Chacun des arguments avancés par le PLR peut être démenti:
1. «L’initiative nuirait aux PME suisses»: les opposants à l’initiative entament là une manœuvre de diversion, en affirmant que 80’000 PME sont concernées par l’initiative, ce qui est faux. L’initiative veut remédier à l’absence de responsabilité de seulement quelques grands groupes internationaux comme Glencore ou Syngenta. Hans-Ulrich Bigler, directeur de l’Union suisse des arts et métiers, a lui-même déclaré que les affirmations du lobby des multinationales sont «absurdes». Les 80’000 PME suisses ne sont pas concernées à quelques rares exceptions; la plupart des multinationales respectent les règles. Mais certaines se moquent des standards environnementaux et ignorent les droits humains. Seules ces multinationales-là seront concernées pour des dommages causés par elle-même ou par leurs filiales.
«Aucun autre Etat n’appliquerait ce renversement du fardeau de la preuve qui fait que des entreprises suisses pourraient être traînée devant un tribunal suisse en raison du comportement de leur filiale à l’étranger»:
Plusieurs Etats ont déjà introduit dans leur législation des éléments du devoir de diligence. Un nombre croissant de pays auront bientôt concrétisé un ensemble de mesures volontaires ou obligatoires recommandées par l’ONU. Si la Suisse n’agit pas, elle risque d’attirer des sociétés en quête d’espaces non régulés pour poursuivre leurs activités douteuses.
D’autre part, «l’affirmation du renversement du fardeau de la preuve» est fausse: la charge de la preuve reste telle qu’elle est déjà en Suisse: les plaignant-e-s
doivent prouver le dommage, la violation d’une loi ou d’un standard, le lien de causalité et le contrôle de la filiale de la multinationale. Si le siège suisse de la multinationale a pris les mesures adéquates pour éviter le dommage, la demande est rejetée. Les multinationales ne seront tenues responsables que pour des dommages causés par elle-même ou par leurs filiales.
«Cette initiative pénaliserait notre économie»: l’image de quelques multinationales suisses s’appuyant sur le travail des enfants et polluant des rivières pénalisera davantage notre économie; à l’avenir, dans notre monde globalisé, le peuple suisse connaîtra toujours davantage l’impact désastreux de quelques multinationales n’assumant pas leurs responsabilités. J’invite en ce sens les lecteurs de la FAVJ à découvrir l’enquête d’une ONG suisse, Public Eye, sur les oubliés de la mine de Porto en Bolivie:
https://stories.publiceye.ch
/glencorebolivie/
Le contre projet proposé n’oblige en rien les quelques multinationales qui violent les droits de l’homme et font des dégâts à l’environnement à prendre leurs responsabilités.

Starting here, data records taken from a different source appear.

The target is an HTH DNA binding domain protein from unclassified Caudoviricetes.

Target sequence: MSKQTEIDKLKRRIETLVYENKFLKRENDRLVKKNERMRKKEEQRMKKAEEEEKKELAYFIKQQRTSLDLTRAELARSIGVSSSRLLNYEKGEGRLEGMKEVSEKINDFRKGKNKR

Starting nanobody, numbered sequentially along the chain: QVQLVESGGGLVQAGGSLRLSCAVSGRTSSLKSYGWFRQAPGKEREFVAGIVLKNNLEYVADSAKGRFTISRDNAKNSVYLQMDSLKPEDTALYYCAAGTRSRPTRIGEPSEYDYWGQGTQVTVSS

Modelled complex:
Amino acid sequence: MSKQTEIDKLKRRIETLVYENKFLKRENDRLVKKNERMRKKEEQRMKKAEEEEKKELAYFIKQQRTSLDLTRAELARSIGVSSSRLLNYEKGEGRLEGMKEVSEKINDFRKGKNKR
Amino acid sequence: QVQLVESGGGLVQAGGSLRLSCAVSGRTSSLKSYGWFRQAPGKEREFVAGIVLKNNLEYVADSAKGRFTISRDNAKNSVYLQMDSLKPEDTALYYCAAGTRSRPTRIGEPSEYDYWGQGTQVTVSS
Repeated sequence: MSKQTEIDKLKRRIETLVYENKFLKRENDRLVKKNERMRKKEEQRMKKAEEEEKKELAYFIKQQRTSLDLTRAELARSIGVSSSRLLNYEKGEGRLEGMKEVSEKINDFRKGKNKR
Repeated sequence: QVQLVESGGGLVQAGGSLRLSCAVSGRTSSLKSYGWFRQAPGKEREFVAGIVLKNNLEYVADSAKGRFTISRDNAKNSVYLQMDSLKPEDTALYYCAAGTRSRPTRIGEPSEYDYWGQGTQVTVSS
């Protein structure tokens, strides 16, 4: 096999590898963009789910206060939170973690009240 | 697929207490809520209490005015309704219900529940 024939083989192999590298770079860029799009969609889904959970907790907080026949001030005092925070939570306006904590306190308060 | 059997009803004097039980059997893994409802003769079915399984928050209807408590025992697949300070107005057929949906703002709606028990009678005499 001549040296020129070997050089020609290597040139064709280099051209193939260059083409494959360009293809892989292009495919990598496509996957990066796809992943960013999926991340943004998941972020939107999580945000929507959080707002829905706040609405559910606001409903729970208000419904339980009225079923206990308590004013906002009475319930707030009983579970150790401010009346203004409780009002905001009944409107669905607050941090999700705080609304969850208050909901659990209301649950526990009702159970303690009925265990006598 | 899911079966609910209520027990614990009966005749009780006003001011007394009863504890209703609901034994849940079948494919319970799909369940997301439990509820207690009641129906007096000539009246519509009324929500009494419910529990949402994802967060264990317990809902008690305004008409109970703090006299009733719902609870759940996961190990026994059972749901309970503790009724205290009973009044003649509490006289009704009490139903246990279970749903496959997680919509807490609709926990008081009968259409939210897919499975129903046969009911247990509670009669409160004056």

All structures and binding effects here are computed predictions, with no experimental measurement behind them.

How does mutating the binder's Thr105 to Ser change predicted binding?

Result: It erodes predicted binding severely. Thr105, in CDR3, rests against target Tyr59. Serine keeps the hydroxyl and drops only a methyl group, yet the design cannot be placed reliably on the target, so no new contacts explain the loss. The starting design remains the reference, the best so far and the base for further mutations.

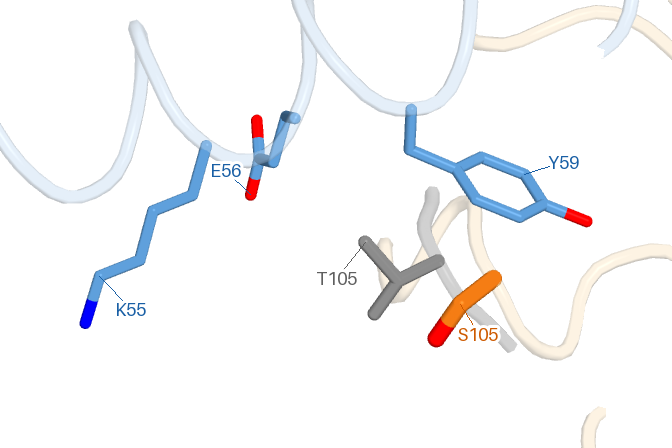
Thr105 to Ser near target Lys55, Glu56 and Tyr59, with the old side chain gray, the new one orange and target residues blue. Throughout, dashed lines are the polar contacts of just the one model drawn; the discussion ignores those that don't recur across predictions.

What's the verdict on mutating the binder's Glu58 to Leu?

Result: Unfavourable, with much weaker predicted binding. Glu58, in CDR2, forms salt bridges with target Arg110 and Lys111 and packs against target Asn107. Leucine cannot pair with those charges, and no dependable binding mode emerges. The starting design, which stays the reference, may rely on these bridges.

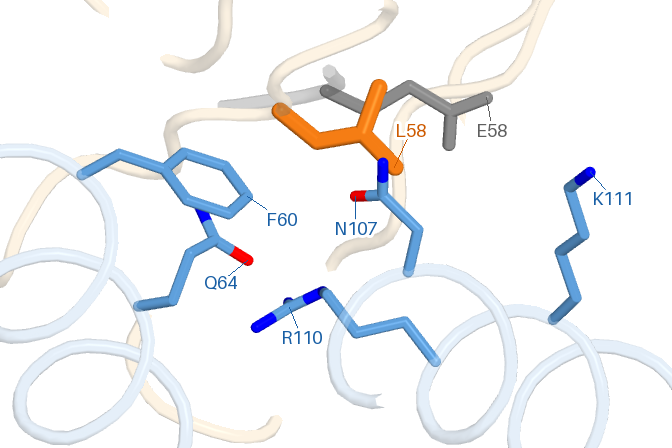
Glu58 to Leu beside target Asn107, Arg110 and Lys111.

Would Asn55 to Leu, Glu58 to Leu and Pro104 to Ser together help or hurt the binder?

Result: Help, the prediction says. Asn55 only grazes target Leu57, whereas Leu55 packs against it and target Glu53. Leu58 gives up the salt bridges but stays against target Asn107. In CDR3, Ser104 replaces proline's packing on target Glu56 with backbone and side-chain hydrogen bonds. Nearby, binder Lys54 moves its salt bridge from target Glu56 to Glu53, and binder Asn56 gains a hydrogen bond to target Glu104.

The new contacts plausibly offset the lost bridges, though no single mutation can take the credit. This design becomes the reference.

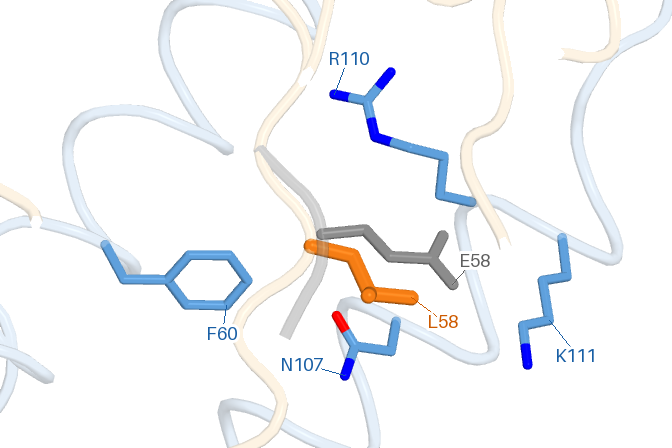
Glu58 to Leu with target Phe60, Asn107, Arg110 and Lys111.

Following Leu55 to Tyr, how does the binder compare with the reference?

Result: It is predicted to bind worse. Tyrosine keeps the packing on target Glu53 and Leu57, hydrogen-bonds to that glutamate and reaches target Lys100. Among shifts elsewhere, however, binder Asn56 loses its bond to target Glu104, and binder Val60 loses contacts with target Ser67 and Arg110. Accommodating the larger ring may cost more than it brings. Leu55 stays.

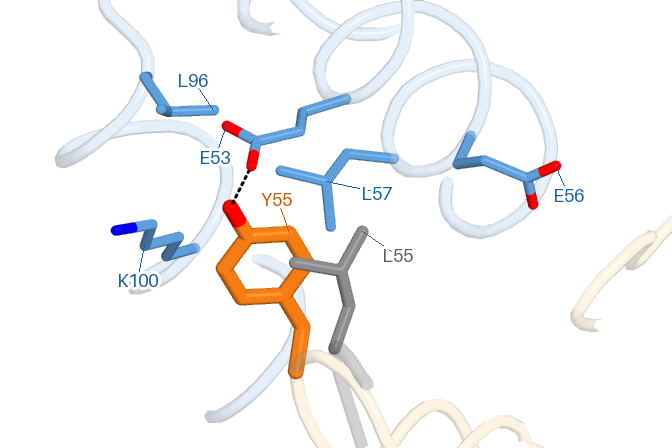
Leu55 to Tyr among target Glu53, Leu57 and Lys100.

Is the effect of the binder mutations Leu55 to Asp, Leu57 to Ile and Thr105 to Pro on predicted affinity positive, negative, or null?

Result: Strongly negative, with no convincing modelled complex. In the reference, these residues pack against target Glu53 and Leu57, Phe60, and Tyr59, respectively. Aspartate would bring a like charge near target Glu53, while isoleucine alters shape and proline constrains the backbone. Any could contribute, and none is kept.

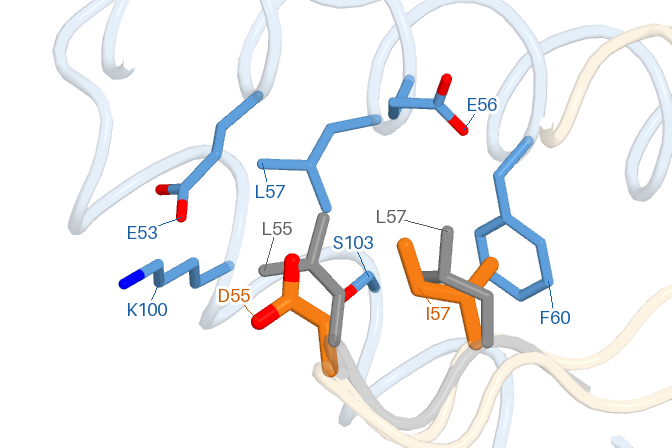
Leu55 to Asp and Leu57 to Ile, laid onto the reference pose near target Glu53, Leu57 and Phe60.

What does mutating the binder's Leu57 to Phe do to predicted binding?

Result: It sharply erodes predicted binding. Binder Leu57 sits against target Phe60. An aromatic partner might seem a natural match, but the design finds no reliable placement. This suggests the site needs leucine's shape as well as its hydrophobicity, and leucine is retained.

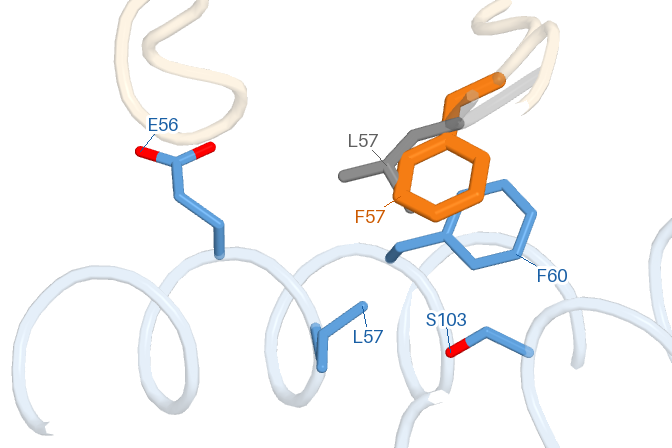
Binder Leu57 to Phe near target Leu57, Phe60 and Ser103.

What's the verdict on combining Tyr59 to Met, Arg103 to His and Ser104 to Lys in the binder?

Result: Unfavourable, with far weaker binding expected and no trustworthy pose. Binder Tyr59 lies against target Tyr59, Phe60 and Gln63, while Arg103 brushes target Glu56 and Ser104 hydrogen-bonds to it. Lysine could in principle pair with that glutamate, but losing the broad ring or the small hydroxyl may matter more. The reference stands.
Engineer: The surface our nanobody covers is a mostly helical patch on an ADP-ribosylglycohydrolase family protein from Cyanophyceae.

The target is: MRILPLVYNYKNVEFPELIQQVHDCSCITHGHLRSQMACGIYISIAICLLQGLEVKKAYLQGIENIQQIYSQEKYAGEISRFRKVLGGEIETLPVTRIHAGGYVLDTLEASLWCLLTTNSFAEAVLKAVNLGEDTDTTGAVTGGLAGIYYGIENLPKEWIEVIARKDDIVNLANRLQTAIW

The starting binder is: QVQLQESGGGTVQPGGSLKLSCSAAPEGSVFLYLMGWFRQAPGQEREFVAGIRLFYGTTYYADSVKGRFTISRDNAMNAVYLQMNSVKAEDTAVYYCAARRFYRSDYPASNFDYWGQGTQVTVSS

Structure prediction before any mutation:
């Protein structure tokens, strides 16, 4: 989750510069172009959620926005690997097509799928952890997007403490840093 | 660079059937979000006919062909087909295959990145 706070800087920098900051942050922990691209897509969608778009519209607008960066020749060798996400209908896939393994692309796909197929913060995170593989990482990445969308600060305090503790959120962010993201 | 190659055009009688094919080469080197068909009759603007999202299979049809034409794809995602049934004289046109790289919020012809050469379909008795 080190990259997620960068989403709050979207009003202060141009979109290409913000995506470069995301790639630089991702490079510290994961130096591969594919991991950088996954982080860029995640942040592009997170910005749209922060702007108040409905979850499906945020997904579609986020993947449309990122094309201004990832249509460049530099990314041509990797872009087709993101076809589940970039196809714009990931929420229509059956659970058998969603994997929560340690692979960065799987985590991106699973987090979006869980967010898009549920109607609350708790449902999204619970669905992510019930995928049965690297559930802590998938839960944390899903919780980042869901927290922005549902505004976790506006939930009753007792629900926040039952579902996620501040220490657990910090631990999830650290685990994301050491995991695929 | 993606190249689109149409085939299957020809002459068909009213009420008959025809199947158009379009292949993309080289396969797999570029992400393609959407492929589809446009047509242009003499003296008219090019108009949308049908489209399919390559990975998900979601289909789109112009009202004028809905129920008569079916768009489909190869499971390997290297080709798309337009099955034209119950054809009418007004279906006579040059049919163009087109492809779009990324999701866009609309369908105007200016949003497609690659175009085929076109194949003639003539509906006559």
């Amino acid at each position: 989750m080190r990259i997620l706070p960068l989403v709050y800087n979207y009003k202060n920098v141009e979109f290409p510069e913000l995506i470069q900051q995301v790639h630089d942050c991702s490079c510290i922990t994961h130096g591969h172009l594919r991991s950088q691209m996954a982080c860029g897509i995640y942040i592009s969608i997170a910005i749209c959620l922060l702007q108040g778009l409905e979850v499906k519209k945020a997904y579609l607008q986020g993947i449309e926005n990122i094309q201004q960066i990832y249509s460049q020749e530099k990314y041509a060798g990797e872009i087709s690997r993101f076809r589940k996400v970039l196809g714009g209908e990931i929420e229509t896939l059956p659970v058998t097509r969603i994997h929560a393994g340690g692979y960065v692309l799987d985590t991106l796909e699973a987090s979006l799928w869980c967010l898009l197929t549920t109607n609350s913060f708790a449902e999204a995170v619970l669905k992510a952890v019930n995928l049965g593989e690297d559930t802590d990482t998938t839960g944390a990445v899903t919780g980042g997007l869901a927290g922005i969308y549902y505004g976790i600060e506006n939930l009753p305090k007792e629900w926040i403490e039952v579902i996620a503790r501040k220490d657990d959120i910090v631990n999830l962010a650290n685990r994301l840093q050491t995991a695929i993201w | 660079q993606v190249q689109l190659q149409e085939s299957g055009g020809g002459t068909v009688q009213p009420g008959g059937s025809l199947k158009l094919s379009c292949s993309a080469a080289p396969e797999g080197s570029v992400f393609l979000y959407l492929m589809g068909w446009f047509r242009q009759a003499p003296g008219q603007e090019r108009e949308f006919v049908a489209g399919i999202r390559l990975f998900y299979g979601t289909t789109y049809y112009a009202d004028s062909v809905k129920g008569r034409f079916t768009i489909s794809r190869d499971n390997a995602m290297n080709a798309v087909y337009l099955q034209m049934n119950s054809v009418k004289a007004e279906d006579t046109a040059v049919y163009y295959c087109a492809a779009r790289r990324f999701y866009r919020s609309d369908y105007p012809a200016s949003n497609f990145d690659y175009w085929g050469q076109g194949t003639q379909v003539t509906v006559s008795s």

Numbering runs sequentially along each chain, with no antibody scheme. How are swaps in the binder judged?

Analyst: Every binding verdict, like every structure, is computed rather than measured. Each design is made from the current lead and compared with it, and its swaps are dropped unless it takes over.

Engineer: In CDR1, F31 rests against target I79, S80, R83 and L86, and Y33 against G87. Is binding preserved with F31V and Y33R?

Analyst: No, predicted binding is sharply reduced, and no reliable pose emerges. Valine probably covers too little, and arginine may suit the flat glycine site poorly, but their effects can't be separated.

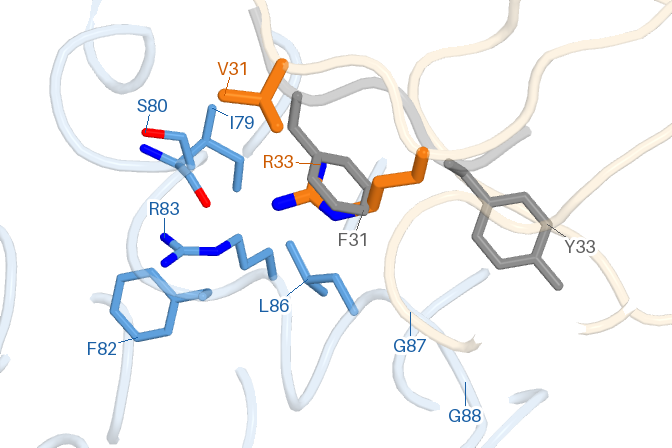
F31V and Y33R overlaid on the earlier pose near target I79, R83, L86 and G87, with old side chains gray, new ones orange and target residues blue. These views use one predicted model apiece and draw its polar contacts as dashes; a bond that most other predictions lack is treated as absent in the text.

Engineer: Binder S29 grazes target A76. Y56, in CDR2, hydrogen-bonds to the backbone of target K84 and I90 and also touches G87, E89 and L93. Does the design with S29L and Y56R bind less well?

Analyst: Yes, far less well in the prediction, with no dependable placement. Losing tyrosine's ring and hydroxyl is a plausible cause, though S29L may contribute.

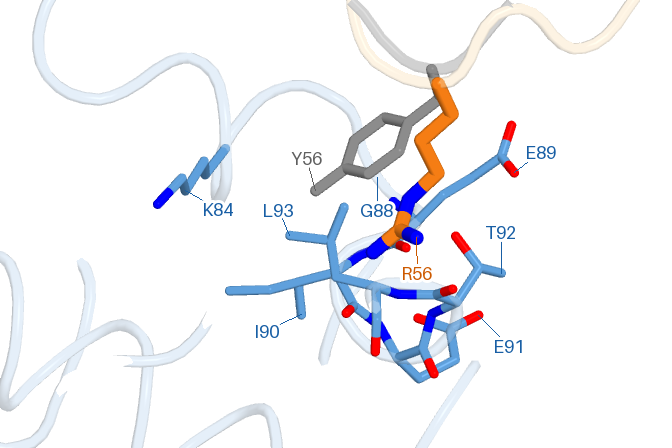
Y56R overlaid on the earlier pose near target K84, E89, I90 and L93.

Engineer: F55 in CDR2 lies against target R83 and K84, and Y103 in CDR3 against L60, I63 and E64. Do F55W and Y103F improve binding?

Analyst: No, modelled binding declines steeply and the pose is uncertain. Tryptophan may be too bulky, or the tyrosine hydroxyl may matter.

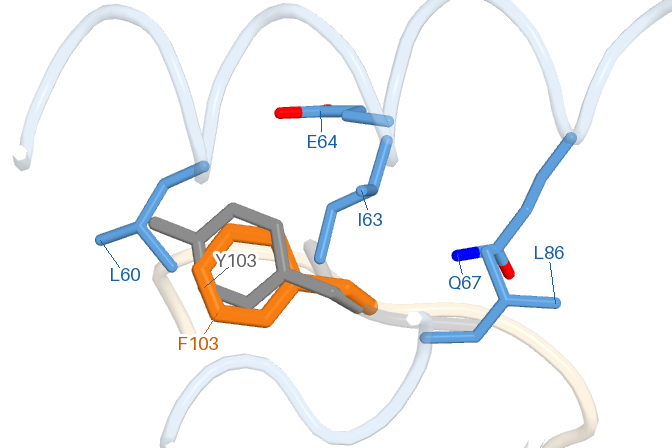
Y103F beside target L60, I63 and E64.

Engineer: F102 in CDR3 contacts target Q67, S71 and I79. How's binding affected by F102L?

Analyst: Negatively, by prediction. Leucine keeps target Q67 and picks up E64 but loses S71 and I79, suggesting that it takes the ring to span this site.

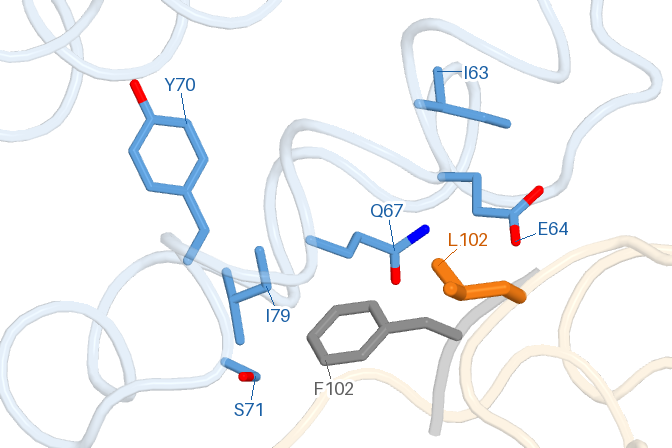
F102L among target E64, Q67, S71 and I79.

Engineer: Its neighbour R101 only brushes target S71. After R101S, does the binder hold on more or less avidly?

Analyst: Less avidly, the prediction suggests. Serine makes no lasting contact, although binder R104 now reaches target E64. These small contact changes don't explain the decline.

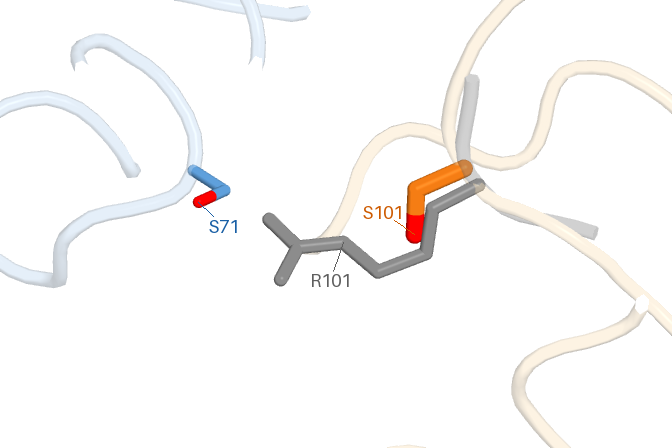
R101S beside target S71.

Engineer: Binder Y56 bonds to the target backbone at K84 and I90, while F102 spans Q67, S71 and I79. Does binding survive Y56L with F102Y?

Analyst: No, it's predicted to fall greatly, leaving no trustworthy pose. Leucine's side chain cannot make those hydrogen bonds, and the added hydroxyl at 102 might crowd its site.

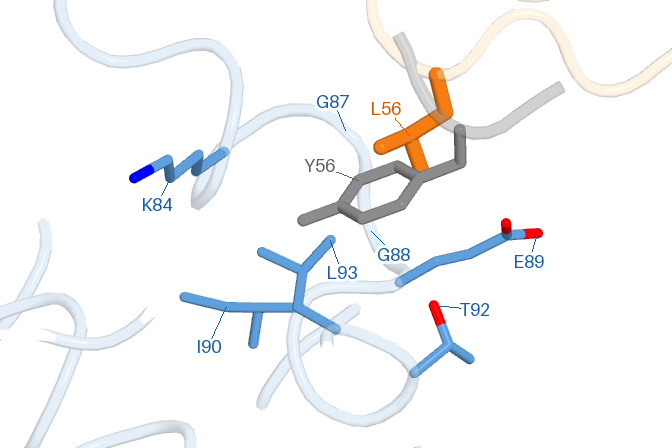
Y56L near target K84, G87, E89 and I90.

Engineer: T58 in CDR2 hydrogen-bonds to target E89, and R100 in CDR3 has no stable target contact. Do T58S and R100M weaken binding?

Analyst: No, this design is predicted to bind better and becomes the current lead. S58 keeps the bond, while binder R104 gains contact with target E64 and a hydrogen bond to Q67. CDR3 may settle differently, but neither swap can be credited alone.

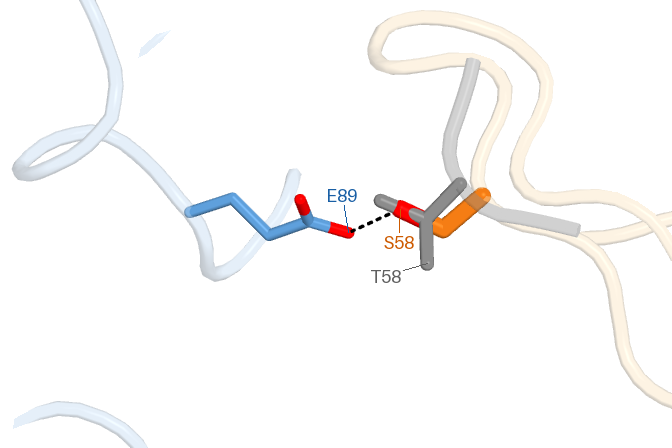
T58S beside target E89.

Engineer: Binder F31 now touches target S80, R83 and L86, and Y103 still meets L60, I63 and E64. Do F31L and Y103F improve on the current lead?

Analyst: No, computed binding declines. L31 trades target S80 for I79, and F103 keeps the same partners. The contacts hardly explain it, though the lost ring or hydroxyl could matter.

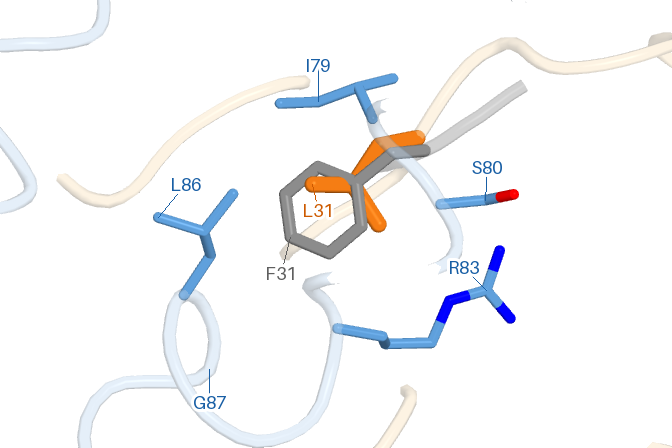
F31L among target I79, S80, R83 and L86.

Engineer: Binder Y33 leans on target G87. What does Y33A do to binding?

Les quelques multinationales peu scrupuleuses profitent en effet de la
situation dans les pays qui ne disposent pas d’un système judiciaire fonctionnel. Elles s’appuient sur le travail des enfants ou détruisent l’environnement sans craindre les conséquences. Elles n’hésitent d’ailleurs pas à recourir au droit international lorsque leurs intérêts sont lésés à l’étranger comme le révèle un article du Temps dans son édition du 20 nov.
En bref, les mesures volontaires ne suffisent pas.
Avec des personnes de tous les partis politiques, d’ONG, d’organismes d’entraide, des Eglises catholiques et protestantes, je voterai oui à cette initiative nécessaire.